====== Input

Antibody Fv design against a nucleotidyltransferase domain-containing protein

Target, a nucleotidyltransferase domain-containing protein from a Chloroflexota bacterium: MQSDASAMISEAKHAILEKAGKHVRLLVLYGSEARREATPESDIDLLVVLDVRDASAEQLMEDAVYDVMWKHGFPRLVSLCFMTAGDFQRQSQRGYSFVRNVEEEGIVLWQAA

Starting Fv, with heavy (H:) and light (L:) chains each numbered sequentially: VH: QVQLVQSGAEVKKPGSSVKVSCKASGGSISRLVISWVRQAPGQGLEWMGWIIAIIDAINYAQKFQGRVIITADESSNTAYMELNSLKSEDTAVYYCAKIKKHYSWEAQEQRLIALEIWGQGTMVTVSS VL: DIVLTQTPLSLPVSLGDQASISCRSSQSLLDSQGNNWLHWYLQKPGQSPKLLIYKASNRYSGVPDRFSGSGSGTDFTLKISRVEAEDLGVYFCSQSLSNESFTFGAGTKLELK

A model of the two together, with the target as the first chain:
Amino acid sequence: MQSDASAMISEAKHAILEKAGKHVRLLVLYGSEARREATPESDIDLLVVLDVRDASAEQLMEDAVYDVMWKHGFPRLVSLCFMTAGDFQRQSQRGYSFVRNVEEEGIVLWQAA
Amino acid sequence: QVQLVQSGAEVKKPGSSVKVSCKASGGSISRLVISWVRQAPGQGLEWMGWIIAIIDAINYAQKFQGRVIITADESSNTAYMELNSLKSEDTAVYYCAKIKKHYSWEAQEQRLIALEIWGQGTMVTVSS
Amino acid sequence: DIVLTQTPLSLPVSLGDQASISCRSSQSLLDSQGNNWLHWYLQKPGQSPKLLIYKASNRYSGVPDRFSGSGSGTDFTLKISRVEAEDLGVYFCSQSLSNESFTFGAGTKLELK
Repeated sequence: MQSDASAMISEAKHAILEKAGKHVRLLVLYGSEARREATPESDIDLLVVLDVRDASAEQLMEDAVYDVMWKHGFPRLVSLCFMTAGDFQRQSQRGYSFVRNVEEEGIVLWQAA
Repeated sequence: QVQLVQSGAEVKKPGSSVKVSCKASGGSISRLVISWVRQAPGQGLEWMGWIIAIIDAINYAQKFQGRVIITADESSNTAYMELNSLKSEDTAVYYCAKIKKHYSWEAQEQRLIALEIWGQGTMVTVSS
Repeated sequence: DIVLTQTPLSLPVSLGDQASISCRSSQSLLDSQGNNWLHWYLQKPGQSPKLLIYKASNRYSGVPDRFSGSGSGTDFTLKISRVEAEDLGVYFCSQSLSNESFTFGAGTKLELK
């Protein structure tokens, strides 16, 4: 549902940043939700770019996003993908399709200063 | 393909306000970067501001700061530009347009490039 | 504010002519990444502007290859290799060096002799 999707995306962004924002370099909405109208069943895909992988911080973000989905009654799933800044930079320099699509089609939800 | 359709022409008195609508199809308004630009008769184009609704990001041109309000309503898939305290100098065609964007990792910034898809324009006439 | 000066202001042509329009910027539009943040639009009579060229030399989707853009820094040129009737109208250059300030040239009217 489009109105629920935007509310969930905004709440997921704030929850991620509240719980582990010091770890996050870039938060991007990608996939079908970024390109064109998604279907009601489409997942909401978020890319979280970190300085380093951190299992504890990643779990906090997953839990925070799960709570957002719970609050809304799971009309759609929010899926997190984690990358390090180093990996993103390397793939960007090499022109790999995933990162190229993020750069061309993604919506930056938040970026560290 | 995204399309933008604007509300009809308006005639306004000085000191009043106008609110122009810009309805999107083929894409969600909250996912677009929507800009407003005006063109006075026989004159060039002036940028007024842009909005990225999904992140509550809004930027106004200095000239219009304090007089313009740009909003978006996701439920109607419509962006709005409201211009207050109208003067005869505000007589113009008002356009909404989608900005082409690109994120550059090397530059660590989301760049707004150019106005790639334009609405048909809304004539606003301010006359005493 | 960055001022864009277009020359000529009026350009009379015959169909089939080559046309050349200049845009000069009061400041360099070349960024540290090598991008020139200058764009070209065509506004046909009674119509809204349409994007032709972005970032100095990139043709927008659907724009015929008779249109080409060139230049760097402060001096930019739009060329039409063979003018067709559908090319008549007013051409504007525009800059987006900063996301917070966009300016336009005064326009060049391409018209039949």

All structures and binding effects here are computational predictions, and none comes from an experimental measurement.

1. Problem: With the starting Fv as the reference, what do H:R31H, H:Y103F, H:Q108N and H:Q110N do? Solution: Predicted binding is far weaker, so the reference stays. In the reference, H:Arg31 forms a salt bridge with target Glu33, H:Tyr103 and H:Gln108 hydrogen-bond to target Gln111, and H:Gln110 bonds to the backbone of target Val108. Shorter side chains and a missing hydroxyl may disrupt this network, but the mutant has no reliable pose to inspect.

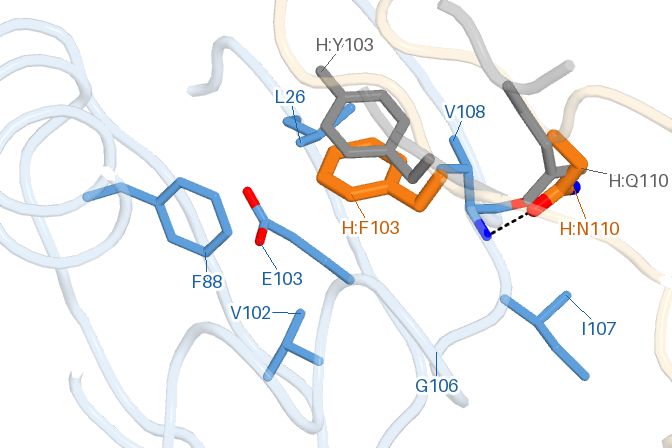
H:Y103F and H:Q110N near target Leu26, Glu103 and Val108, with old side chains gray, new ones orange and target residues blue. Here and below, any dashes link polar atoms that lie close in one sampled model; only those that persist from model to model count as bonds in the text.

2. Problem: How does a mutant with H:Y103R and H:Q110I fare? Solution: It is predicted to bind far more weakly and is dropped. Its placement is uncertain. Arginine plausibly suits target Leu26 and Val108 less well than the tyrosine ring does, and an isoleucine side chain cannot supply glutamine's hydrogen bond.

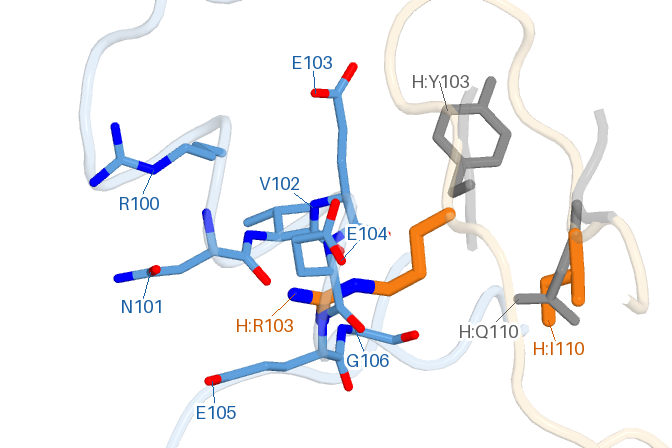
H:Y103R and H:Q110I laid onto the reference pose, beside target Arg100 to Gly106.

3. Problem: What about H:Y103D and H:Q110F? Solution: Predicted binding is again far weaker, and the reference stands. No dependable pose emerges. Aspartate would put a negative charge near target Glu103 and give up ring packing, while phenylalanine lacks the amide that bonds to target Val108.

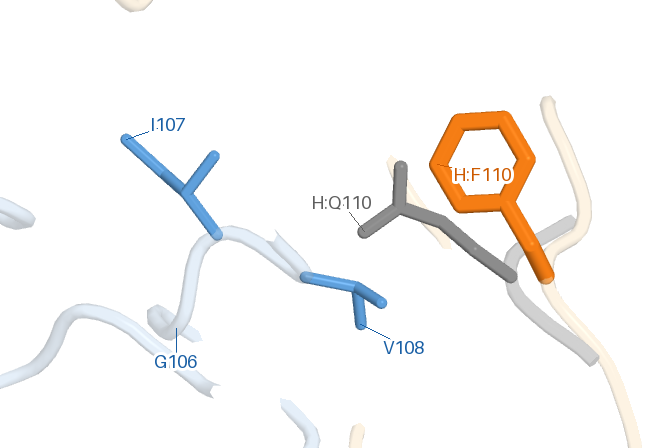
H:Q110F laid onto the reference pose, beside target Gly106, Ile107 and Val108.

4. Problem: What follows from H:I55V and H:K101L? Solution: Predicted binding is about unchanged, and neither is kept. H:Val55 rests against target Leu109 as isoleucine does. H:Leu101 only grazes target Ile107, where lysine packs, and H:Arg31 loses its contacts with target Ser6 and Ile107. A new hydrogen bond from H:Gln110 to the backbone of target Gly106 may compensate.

============

#### Work to be completed:
Return every line from the entries above that includes the word "onto".

#### Result of this task:
H:Y103R and H:Q110I laid onto the reference pose, beside target Arg100 to Gly106.
H:Q110F laid onto the reference pose, beside target Gly106, Ile107 and Val108.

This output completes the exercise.